为她焚尽
烈焰焚尽所有退路,唯余为她燃尽的誓言。
巷口那家修表铺子的灯光,总在黄昏时亮得格外早。林伯戴着单眼放大镜,镊子夹起比米粒还小的齿轮,整个下午都静得只听得到钟摆声。他的老伴阿珍坐在侧边的旧藤椅上,毛线针翻飞,织一件永远织不完的灰色围巾——那是给五十年前那个穿学生装的少年织的。 他们结婚第四十七年,时间像一块被摩挲温润的玉石。阿珍的记性越来越差,昨天晚饭吃了什么总要问两遍,却清楚地记得1976年夏天,林伯用省下的粮票给她换了支钢笔,笔尖在纸上划出的沙沙声,比任何情话都动听。
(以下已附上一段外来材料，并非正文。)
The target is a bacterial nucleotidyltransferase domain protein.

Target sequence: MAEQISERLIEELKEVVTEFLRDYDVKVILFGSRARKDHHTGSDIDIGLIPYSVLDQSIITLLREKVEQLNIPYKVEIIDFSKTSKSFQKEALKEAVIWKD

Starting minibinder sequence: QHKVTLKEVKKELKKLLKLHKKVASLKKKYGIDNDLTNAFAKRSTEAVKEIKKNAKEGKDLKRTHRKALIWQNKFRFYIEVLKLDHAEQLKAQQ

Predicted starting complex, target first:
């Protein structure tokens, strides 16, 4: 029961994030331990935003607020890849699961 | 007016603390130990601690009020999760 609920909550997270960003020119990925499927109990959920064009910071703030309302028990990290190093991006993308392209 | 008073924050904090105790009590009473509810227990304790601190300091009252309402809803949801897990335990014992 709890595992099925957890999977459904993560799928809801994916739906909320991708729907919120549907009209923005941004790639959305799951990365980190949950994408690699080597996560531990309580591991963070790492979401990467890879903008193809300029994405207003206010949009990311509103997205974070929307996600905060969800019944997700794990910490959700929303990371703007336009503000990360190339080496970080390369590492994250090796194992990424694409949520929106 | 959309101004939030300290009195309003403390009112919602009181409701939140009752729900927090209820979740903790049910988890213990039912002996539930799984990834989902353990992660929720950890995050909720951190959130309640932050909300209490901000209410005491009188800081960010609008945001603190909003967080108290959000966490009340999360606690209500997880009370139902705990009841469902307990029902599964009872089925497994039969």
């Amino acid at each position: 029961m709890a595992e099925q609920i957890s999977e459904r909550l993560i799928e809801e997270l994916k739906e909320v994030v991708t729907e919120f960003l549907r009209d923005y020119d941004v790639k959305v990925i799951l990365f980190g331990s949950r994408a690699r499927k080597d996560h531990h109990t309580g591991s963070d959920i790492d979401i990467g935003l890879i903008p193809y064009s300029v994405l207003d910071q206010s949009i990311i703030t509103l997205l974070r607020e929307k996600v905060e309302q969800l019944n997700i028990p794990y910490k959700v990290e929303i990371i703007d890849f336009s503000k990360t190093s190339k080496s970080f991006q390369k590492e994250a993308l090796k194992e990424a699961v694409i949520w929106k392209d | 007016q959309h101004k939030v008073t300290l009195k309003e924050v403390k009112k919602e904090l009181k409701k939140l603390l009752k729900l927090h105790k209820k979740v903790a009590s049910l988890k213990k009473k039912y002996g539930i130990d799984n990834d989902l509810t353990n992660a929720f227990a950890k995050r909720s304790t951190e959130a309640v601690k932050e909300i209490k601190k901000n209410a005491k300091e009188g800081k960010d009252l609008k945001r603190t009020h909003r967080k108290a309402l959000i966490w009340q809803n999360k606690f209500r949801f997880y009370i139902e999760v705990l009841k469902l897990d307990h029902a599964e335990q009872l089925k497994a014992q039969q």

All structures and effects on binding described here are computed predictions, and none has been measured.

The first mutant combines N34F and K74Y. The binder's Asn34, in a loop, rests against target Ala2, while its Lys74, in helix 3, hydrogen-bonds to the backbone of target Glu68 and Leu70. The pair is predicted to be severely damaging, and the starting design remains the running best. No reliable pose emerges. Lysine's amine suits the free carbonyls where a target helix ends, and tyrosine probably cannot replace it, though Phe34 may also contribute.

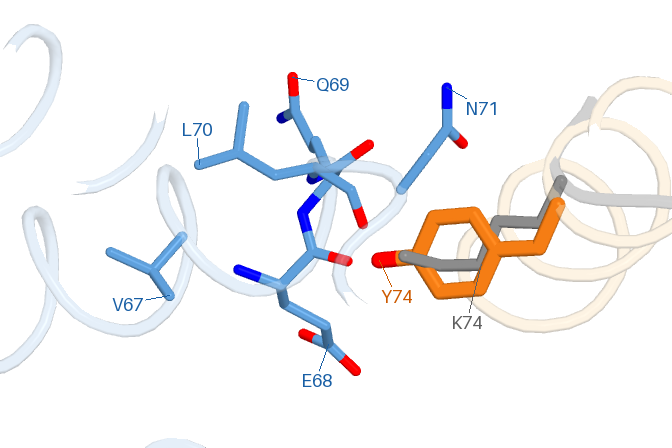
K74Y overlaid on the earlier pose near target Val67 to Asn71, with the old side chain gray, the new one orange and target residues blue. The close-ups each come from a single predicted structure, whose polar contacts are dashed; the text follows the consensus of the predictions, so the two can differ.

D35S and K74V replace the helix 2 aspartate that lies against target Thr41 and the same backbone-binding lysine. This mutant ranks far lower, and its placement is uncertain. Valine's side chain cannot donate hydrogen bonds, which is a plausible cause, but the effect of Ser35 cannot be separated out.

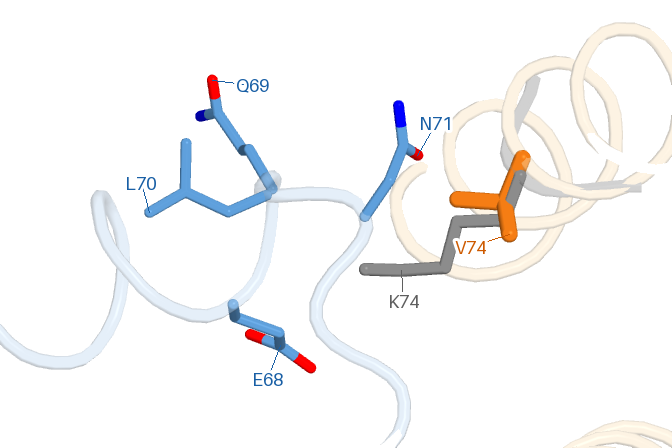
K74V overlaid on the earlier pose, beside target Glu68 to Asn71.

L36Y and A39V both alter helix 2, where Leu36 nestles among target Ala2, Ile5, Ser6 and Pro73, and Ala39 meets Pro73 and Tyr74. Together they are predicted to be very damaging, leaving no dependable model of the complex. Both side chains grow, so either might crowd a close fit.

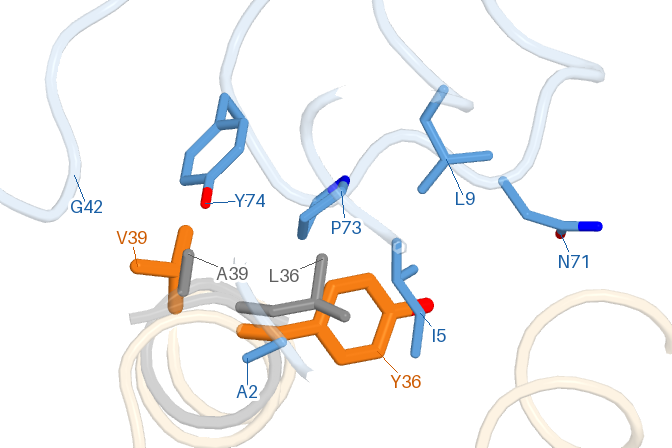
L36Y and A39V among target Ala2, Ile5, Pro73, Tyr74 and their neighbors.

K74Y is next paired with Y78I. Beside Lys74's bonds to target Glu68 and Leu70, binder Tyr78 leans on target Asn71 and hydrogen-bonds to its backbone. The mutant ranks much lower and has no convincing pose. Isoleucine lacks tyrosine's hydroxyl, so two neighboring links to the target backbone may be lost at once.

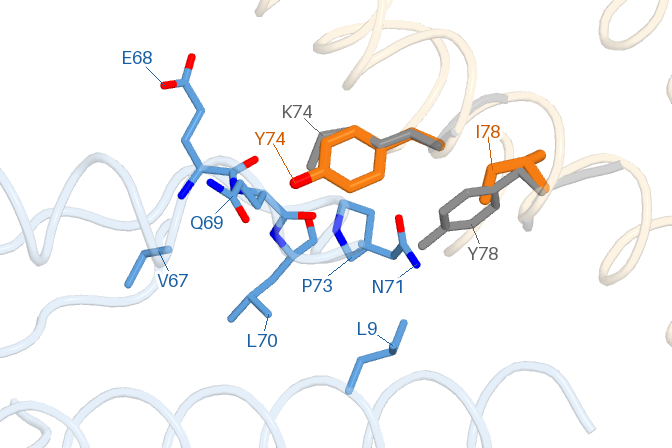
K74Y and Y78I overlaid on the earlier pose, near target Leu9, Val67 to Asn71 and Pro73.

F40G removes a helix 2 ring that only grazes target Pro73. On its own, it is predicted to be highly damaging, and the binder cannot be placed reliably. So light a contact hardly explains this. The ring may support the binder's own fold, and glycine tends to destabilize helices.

林伯的手越来越抖,去年修坏了一只怀表,惹得阿珍好几天嘟囔:“你年轻时修自行车都比这稳当。”可抱怨归抱怨,每晚仍会端来泡脚的水,水温永远不烫不凉。 前些日子,林伯在整理旧物时,翻出一张发黄的纸条,上面是他年轻时的笔迹:“珍,若有一天我忘了你是谁,请读这张纸条——你左眉有颗小痣,笑的时候右边酒窝比左边深半寸,最爱吃我腌的糖蒜,却总说牙疼。”阿珍看完,把纸条按原样折好,放进胸口的内袋,像藏一枚不会融化的初雪。 时间在这里不是敌人。它把炽烈烧成炉火,把山盟刻成碑文,最终沉淀为一种无需言说的本能:他递剪刀时永远刀尖朝自己,她盛汤时总先吹一吹;他睡熟后会无意识抓住她的衣角,她醒着时会听他均匀的呼吸声——这些微小的引力,比任何海誓山盟更接近永恒。 上周,林伯修好了巷口老张家传了四代的落地钟。当钟声再次浑厚地敲响整点时,两人对视一眼,忽然都笑了。他们想起婚礼那天,其实没有宾客,只有一株刚栽的桂花树。如今桂花香满小院,而他们终于明白:所谓“时间里的爱人”,并非在岁月里打捞残骸,而是允许彼此成为对方时间的一部分——像旧表盘上并行的指针,不争先后,只是同步转动,在滴答声里,把每一个“现在”都走成“永远”。